Take the records below and set down exactly the lines from the one with "Problem: What do" to the one with "Solution: They are", ends included; do not copy the pictures.

▸ Records for this exercise

+ + +

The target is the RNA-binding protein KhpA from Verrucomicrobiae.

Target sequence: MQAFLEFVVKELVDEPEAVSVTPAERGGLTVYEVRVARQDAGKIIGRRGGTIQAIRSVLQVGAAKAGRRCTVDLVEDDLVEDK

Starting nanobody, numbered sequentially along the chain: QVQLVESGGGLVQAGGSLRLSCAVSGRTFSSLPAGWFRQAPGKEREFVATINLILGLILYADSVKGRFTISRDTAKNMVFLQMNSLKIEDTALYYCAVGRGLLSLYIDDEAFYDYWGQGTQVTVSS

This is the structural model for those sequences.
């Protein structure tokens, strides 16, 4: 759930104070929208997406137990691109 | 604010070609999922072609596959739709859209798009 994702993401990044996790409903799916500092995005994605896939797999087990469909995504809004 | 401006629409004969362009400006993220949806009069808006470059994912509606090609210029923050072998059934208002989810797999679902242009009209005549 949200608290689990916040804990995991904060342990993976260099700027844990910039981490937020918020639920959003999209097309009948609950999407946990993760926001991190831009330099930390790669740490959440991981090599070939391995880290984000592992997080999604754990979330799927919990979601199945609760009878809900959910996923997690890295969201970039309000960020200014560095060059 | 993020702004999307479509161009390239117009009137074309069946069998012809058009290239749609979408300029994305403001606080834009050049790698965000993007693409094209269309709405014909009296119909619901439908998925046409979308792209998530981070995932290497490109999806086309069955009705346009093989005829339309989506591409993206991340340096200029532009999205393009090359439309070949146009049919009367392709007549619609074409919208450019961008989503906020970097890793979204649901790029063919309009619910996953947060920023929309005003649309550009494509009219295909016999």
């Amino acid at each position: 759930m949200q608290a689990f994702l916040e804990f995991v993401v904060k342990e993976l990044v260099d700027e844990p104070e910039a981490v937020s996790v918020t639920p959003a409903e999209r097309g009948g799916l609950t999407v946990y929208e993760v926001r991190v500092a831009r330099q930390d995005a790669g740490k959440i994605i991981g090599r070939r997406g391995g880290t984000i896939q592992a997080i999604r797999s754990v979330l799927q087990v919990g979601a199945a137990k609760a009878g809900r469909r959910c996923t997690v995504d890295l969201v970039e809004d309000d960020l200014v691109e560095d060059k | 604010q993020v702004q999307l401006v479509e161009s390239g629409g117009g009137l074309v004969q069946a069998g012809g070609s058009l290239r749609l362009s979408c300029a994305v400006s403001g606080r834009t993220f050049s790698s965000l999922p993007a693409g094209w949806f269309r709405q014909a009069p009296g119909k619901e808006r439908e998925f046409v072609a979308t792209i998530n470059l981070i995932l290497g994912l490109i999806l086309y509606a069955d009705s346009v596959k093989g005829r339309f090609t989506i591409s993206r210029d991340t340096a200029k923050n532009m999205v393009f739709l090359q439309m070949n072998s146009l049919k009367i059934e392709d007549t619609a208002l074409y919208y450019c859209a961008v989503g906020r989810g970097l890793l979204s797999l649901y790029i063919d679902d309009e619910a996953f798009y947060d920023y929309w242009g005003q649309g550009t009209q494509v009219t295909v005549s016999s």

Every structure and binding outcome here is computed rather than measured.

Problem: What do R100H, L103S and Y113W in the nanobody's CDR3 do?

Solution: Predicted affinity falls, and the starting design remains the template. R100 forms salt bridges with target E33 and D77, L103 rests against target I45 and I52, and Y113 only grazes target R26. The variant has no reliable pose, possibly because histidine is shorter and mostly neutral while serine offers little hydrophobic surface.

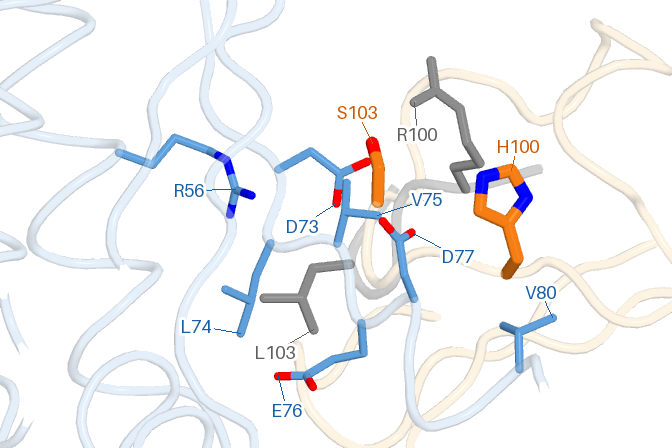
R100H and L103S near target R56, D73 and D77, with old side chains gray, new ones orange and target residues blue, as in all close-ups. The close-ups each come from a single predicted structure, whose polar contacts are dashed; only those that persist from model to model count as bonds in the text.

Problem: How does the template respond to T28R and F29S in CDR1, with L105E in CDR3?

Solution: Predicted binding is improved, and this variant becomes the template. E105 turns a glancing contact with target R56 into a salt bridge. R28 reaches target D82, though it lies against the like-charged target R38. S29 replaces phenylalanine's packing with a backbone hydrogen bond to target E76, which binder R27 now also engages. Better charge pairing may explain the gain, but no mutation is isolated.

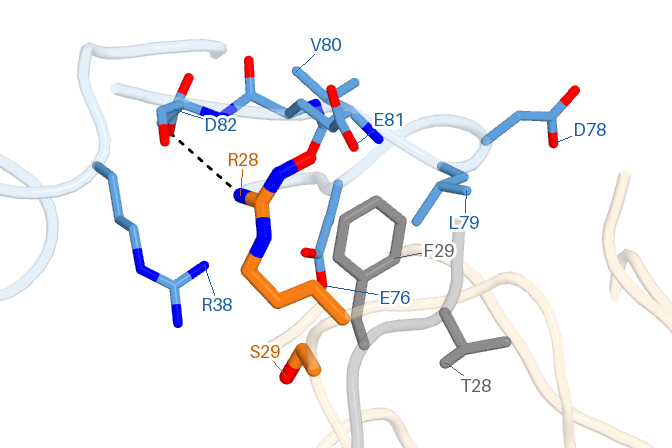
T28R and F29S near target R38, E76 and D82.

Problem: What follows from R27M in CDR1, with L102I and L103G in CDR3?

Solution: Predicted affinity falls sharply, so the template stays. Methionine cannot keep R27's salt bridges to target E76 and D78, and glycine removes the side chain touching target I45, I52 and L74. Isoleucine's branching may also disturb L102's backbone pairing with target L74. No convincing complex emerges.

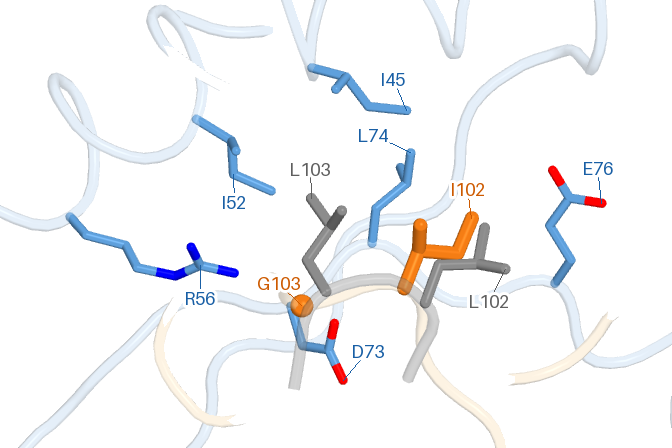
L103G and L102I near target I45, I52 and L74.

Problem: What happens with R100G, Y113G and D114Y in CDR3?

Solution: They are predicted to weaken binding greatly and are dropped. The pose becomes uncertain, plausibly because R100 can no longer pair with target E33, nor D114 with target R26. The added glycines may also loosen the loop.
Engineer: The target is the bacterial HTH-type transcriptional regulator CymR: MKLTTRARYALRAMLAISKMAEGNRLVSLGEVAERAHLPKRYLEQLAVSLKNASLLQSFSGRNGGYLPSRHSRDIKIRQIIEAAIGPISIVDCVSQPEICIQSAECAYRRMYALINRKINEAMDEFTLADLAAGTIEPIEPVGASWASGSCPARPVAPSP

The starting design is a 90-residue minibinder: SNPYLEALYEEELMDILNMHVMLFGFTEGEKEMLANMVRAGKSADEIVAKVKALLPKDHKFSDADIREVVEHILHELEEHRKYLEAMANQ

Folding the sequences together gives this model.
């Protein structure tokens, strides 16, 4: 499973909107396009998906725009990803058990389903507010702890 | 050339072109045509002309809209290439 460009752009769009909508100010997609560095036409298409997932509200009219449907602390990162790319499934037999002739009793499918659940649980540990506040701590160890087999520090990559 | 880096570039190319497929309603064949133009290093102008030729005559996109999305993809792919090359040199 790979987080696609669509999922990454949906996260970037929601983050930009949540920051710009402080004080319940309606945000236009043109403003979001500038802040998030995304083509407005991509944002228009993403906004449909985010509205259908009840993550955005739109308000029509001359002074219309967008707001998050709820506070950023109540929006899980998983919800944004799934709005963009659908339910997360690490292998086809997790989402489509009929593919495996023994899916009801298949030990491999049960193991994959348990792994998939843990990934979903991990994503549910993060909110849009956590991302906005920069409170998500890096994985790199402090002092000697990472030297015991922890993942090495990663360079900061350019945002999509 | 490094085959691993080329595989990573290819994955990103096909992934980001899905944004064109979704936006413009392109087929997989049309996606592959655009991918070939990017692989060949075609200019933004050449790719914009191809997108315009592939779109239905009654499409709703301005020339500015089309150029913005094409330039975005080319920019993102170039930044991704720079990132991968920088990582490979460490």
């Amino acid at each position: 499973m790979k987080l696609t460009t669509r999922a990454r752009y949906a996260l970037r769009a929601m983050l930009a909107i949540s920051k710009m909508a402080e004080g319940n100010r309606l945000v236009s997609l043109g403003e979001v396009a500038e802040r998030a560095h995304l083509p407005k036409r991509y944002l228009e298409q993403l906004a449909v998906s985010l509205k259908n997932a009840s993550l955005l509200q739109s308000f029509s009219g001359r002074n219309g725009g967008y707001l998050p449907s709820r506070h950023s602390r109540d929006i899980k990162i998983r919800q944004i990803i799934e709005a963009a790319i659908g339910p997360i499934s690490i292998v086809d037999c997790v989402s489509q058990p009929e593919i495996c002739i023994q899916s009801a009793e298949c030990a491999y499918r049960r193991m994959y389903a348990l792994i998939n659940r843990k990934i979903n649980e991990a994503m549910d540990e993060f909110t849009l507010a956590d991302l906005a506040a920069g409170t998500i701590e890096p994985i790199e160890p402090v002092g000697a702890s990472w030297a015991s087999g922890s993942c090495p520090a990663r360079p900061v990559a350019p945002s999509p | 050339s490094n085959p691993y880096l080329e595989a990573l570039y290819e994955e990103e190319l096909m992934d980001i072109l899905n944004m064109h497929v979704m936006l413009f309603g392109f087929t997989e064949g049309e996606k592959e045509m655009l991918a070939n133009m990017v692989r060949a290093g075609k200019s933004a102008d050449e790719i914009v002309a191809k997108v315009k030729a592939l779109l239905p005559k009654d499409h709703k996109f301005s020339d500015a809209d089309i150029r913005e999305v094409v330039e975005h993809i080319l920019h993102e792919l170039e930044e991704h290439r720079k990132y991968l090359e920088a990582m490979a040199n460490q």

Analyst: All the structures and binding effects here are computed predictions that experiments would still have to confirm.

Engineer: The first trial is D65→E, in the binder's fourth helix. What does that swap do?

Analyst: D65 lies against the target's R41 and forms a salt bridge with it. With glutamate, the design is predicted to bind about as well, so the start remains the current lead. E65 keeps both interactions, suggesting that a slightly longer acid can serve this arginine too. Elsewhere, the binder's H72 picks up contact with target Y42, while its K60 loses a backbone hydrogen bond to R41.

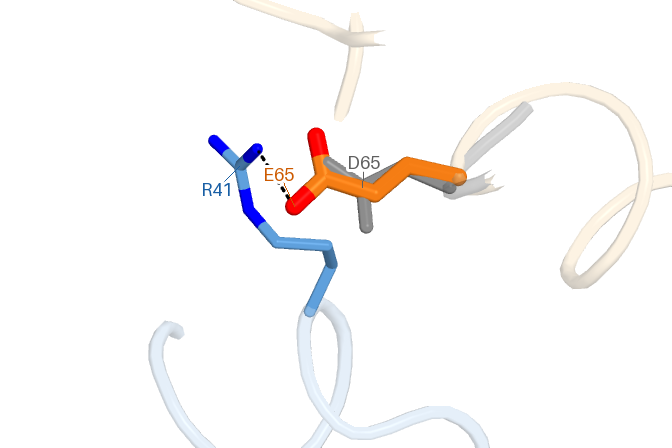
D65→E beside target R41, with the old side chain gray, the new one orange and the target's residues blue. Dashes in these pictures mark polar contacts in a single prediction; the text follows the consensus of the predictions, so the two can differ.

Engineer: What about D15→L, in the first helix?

+ + +

▸ Output of the task
Problem: What do R100H, L103S and Y113W in the nanobody's CDR3 do?

Solution: Predicted affinity falls, and the starting design remains the template. R100 forms salt bridges with target E33 and D77, L103 rests against target I45 and I52, and Y113 only grazes target R26. The variant has no reliable pose, possibly because histidine is shorter and mostly neutral while serine offers little hydrophobic surface.

R100H and L103S near target R56, D73 and D77, with old side chains gray, new ones orange and target residues blue, as in all close-ups. The close-ups each come from a single predicted structure, whose polar contacts are dashed; only those that persist from model to model count as bonds in the text.

Problem: How does the template respond to T28R and F29S in CDR1, with L105E in CDR3?

Solution: Predicted binding is improved, and this variant becomes the template. E105 turns a glancing contact with target R56 into a salt bridge. R28 reaches target D82, though it lies against the like-charged target R38. S29 replaces phenylalanine's packing with a backbone hydrogen bond to target E76, which binder R27 now also engages. Better charge pairing may explain the gain, but no mutation is isolated.

T28R and F29S near target R38, E76 and D82.

Problem: What follows from R27M in CDR1, with L102I and L103G in CDR3?

Solution: Predicted affinity falls sharply, so the template stays. Methionine cannot keep R27's salt bridges to target E76 and D78, and glycine removes the side chain touching target I45, I52 and L74. Isoleucine's branching may also disturb L102's backbone pairing with target L74. No convincing complex emerges.

L103G and L102I near target I45, I52 and L74.

Problem: What happens with R100G, Y113G and D114Y in CDR3?

Solution: They are predicted to weaken binding greatly and are dropped. The pose becomes uncertain, plausibly because R100 can no longer pair with target E33, nor D114 with target R26. The added glycines may also loosen the loop.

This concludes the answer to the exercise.